Australia’s economic history shows otherwise. Our past is littered with a surprisingly large number of control frauds, which government and regulators have done next to nothing to prevent and rarely prosecute. The mounting frauds appear emboldened by deregulation and liberalisation of banking and finance.
The following table provides an overview of the major frauds committed by the FIRE sector in recent decades.
The term 'control fraud' refers to the systematic, highly damaging, institution-driven and directed nature of the fraud, in contrast to common low-level frauds. The weapon of choice is accounting.
William K. Black’s book The Best Way to Rob a Bank Is to Own One provides an excellent account of regulatory public executives who, during the United States Savings and Loan crisis in the 1980s, actively protected the worst fraudsters in the industry, while damning “mum and dad” investors.
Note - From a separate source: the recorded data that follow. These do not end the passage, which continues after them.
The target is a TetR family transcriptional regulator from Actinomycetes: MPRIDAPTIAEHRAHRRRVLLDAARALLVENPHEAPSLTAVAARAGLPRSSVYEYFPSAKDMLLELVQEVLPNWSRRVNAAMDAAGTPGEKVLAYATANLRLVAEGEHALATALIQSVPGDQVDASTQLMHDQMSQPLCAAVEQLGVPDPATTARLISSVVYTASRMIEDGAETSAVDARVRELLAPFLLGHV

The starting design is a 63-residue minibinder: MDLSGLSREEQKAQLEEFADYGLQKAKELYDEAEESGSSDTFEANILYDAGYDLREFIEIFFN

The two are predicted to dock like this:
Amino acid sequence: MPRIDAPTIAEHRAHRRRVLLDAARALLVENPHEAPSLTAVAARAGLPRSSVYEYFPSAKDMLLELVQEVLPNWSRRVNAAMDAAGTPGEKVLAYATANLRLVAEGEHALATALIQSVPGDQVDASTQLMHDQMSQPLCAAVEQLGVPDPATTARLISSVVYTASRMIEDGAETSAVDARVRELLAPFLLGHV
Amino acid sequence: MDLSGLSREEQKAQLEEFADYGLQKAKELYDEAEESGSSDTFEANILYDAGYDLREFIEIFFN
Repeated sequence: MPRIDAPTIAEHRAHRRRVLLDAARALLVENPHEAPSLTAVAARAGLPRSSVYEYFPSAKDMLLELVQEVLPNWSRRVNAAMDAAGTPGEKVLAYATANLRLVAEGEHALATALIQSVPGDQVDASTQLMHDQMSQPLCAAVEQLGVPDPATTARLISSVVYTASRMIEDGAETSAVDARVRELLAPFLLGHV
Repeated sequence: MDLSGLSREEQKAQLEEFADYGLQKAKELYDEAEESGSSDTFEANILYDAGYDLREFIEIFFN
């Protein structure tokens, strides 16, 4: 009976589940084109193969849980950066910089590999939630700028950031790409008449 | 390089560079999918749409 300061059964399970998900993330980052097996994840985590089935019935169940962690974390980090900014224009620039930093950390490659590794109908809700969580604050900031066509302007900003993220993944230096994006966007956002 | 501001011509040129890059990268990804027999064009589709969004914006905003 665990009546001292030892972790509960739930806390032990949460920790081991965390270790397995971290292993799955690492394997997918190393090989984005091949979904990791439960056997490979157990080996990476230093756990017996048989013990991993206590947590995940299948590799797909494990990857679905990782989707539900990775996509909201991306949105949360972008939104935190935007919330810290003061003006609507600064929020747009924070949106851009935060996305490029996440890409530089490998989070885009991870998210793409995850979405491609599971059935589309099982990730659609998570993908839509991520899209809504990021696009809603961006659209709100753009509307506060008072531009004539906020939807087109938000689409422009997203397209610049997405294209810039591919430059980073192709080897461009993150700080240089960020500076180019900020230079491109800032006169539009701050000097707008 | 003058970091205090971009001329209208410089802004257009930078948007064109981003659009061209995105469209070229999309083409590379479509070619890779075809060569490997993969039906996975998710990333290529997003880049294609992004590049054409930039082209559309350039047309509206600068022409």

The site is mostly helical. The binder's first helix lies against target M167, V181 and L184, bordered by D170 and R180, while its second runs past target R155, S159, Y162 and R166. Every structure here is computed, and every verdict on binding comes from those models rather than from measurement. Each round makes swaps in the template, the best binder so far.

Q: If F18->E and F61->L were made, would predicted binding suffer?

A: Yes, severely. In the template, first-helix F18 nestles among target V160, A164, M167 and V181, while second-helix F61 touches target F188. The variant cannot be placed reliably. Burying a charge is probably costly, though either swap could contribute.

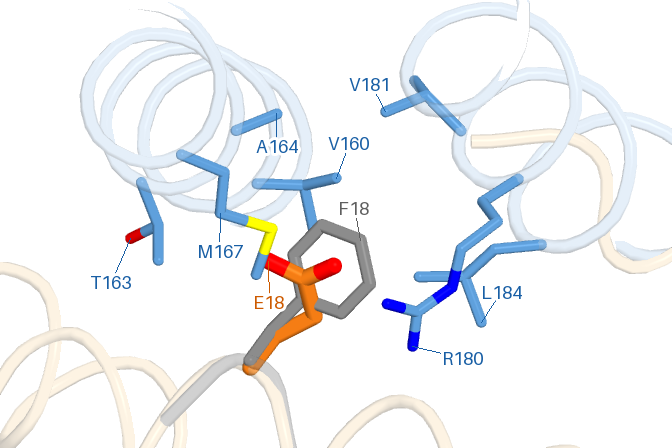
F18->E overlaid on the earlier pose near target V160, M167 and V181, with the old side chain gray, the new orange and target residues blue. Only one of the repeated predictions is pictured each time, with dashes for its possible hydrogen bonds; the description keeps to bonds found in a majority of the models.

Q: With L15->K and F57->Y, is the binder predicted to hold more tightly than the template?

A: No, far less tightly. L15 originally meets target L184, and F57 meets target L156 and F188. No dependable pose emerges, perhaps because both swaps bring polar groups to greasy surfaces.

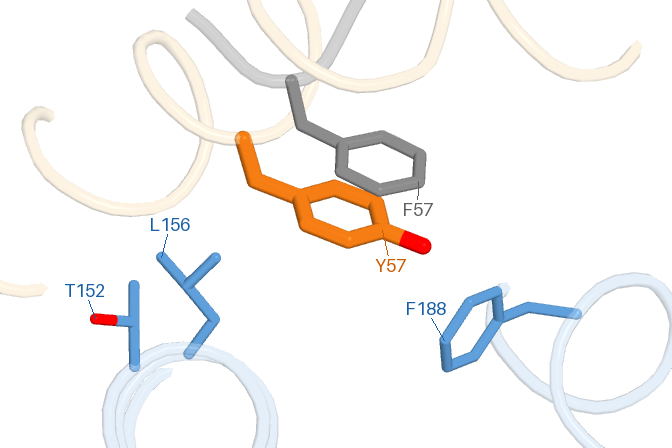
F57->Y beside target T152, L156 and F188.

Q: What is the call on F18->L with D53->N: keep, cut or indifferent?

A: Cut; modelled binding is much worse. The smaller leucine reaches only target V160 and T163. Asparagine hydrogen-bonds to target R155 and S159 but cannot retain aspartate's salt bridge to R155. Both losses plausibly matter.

Black later developed the concept of control fraud, whereby executives use the institution they manage as the mechanism to commit fraud.
Control frauds typically involve a four-part strategy: exponential loan growth, lending to uncreditworthy borrowers, extreme leverage and minimal loss reserves (plus obnoxious pay packets for bank CEOs). The obvious presence of these four elements in Australia’s banking system demonstrates the risk to stability which lies at the centre of finance.
Why fraud goes undetected
Australian economist Phillip J. Anderson documented in his book on US real estate cycles from 1800 to 2008 that fraud is never detected by the mainstream for two reasons. The first is that FIRE sector executives and managers are extremely powerful politically, financially and legally, so few will tangle with them. Secondly, during economic booms, the public is typically too self-centred to care, as long as the predations don’t affect the majority.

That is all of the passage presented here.